Bill Foley: So maybe not an end to short-selling bans but perhaps a change in their usage and lighter-touch in their application.
What impact do these bans have on the securities lending market. Have they impacted revenue at all?
Boaz Yaari: Certainly, and as a temporary measure, they had a temporary effect on demand and that applied as lower volumes and lower revenues, but that was like I said temporary.
Securities lending as a whole was largely unaffected because it saw demand coming in from other jurisdictions or the likes of ETFs.
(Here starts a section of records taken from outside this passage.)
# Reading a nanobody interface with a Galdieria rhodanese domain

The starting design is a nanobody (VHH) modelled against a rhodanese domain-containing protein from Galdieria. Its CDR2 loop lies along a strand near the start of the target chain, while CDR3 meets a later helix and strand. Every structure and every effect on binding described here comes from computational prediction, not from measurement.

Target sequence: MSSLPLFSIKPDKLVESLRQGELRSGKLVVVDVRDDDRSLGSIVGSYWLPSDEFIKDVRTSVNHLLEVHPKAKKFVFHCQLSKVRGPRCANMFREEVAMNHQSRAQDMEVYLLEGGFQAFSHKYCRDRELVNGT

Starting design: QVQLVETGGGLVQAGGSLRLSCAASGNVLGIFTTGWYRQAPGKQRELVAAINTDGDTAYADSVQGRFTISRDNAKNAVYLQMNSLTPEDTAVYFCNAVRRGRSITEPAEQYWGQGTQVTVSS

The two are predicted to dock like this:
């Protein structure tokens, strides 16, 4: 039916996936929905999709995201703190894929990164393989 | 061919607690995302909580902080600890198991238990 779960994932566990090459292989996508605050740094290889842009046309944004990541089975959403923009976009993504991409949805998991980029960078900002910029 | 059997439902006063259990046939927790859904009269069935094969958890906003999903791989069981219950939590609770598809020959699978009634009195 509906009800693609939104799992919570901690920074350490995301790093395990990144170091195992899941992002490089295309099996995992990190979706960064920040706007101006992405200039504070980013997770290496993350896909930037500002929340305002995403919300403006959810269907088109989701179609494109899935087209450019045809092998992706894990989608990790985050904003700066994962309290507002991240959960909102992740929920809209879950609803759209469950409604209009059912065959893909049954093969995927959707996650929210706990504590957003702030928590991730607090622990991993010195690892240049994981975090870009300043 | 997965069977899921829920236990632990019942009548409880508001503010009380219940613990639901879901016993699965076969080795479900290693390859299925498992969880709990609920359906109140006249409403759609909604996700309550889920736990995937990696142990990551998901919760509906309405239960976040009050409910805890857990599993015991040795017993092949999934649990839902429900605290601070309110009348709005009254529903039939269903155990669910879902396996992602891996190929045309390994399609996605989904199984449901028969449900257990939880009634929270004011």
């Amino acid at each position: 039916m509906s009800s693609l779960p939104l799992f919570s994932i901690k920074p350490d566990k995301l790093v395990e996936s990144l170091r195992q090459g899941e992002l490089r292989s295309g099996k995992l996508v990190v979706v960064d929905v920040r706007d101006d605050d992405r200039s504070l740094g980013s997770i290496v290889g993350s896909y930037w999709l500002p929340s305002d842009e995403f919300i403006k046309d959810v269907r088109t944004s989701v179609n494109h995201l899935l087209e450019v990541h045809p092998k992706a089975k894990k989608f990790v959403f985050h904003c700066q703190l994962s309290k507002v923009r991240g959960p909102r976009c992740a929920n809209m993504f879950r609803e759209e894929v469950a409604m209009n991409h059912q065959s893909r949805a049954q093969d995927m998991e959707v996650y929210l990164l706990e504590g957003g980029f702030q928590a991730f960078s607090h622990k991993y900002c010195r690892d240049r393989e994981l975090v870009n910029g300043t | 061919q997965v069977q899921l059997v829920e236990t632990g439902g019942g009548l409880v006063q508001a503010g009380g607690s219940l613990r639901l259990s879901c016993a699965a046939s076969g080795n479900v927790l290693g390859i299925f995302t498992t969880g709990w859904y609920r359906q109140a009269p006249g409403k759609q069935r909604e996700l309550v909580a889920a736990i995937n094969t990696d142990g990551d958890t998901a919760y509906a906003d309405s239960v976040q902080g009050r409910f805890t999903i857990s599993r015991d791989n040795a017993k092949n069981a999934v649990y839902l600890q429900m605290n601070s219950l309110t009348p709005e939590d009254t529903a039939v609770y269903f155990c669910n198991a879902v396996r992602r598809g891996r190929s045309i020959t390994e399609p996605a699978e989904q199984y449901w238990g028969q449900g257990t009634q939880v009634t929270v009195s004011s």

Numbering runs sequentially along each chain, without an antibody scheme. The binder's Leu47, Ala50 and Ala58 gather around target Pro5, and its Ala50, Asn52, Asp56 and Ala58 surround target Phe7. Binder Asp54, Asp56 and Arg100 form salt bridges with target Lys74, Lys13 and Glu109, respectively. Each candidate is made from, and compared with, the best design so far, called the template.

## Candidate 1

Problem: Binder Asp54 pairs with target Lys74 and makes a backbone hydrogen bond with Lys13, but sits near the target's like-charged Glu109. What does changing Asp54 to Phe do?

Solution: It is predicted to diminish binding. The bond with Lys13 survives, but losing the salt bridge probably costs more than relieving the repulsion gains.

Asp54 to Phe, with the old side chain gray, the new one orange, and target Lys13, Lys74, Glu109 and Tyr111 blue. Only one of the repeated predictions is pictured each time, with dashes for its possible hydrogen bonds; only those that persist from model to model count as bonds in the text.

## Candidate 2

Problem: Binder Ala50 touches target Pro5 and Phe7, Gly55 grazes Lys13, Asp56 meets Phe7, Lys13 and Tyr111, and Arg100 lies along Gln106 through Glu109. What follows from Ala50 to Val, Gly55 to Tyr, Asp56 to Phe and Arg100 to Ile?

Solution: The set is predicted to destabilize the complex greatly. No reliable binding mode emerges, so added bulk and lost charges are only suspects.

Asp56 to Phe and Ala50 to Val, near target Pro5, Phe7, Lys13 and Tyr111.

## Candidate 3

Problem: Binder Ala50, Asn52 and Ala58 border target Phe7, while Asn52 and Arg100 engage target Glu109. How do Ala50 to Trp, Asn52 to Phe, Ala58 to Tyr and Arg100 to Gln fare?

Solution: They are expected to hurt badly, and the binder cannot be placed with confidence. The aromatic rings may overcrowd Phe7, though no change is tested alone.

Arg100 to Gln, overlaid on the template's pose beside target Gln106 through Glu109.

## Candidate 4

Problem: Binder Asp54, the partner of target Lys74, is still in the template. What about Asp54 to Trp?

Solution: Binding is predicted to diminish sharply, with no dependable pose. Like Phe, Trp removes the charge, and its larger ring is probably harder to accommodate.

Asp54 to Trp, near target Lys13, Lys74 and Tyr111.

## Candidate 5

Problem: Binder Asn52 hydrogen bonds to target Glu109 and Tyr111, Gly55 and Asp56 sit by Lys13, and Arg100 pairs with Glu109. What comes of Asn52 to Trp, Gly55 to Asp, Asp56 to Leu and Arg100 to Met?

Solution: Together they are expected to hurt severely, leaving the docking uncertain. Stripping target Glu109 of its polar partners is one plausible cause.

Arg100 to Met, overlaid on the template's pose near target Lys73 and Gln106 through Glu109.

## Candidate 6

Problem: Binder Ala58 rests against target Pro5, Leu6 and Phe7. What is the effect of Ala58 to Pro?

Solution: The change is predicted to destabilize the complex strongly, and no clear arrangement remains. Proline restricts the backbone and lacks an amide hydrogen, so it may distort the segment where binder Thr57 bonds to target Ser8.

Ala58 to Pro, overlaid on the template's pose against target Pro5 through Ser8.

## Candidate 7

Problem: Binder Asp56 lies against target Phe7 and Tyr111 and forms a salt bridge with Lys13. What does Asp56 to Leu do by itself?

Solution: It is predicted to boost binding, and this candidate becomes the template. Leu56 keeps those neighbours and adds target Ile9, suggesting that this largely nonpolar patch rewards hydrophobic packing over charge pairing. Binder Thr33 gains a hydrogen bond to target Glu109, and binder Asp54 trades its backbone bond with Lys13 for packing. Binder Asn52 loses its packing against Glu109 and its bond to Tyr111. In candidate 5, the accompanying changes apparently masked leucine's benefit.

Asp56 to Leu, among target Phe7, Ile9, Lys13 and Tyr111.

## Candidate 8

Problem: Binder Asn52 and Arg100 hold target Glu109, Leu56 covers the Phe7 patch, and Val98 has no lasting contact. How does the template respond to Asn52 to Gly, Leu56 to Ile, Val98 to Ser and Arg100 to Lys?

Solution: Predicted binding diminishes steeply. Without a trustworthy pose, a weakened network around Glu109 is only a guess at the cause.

Even in Europe ETFs were exempt from the short-selling restrictions.
I think on the whole, this crisis, while being very tragic and unfortunate, is a good tail-wind from a securities lending point of view because financial crises create higher volatility, higher volatility creates higher demand to borrow securities and higher lending rates. The lack of clarity in terms of the future for us, who will be the winners and losers in terms of companies and in terms of economies, that creates a lot of opportunities from a securities lending point of view.
Bill Foley: So some impact for securities lending but a positive impact going forward.
It will be interesting as well to assess the impact of short-selling restrictions being eased and I’d invite you back to talk us through that.
Boaz Yaari: Yea listen, thanks for having us, we will obviously track it and we’d be happy to share the data and the analysis.
Bill Foley: Boaz, thanks for joining us once again and thank you for watching. Speak to you soon.